Non-coding RNAs (ncRNAs), including long non-coding RNAs (lncRNAs, >200 nucleotides) and microRNAs (miRNAs), had been linked to the pathogenesis of chronic inflammatory and respiratory diseases [17,18]. Especially, many lncRNAs and miRNAs had been reported to have implications for asthma [19,20]. LncRNA MALAT1/miR-155 exhibited the ability to modify the Th1/Th2 balance in asthma by regulating CTLA4 [21]. The lncRNA NEAT1 modulated the Th1/Th2 immune response in pediatric asthma by microRNA-217/GATA3 regulatory pathway [22]. Reducing the levels of lncRNA AK085865 improved asthmatic airway inflammation through the regulation of macrophage polarization [23]. MiR-124-3p served as a key regulator of allergic airway inflammation and structural remodeling in asthma mice triggered by ovalbumin [24]. Epithelial microRNA-30a-3p inhibited airway eosinophilic inflammation in asthma [25].

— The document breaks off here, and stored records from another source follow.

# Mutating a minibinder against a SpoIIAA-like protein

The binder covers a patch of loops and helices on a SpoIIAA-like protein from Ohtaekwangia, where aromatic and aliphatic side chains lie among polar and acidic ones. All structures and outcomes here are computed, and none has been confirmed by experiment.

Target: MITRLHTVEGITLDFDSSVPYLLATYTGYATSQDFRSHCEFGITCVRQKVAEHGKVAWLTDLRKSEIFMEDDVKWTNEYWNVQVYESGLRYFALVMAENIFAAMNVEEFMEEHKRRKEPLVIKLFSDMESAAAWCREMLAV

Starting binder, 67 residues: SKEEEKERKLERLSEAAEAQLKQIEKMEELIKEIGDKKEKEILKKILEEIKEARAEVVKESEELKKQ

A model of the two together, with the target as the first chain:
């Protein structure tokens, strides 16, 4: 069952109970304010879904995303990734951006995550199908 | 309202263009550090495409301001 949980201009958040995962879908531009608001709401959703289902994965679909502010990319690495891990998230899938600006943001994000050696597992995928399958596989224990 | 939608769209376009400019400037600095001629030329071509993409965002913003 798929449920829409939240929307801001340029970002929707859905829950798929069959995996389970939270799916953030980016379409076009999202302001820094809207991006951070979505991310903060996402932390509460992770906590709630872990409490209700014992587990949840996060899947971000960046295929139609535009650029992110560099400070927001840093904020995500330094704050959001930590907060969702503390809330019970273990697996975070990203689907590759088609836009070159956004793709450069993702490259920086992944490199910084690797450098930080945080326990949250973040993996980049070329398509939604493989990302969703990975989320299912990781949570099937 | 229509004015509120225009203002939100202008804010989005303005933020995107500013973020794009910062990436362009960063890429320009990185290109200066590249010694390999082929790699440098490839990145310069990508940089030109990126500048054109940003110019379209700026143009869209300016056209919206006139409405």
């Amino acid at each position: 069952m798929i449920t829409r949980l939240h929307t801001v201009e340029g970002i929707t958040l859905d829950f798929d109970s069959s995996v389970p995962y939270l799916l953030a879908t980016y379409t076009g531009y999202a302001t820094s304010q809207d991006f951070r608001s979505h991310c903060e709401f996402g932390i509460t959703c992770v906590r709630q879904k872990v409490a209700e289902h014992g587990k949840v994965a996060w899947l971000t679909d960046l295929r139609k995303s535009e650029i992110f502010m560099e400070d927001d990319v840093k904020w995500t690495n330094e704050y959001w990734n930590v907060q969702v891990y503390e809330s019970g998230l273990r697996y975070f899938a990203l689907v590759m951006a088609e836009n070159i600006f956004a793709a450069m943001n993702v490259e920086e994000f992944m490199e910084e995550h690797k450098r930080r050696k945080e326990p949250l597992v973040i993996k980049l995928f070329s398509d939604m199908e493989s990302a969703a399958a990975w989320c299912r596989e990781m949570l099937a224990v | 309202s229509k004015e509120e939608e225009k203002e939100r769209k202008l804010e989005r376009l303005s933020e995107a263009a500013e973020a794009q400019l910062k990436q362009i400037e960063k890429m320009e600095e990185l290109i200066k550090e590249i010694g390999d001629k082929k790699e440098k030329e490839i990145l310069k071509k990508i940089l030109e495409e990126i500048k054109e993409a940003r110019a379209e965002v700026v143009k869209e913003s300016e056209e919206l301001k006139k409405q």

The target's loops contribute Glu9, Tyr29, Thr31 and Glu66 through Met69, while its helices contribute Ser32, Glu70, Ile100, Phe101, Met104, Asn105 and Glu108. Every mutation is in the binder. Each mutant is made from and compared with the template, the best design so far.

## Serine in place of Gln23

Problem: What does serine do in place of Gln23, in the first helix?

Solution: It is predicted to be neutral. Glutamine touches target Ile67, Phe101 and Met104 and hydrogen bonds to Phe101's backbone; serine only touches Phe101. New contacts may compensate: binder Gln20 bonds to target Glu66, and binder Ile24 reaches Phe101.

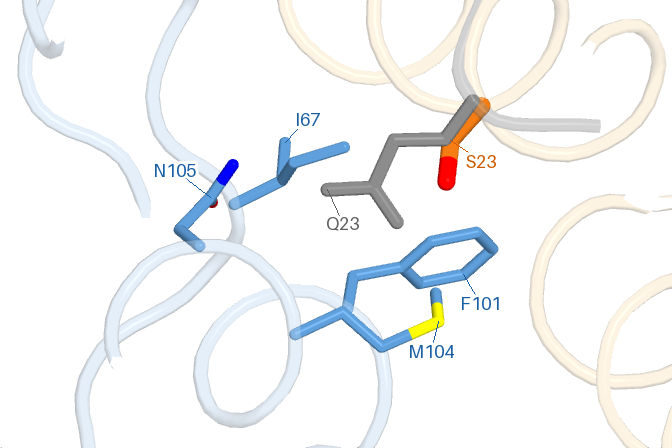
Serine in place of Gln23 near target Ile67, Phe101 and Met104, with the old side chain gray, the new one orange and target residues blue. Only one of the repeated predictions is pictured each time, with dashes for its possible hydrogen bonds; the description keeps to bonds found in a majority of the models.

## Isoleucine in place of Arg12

Our study investigated the levels of HMGB1/RAGE and inflammatory factors in asthmatic mouse models, and the function of aerobic exercise for the lung function in asthmatic mice. The comprehensive bioinformatics analyses and subsequent validation studies indicated that let-7e-5p had binding relationships with both lncRNA P73 antisense RNA 1 (TP73-AS1) and HMGB1. Our preliminary data revealed the regulation of aerobic exercise for TP73-AS1/let-7e-5p/HMGB1 in OVA-induced asthma mouse models was investigated.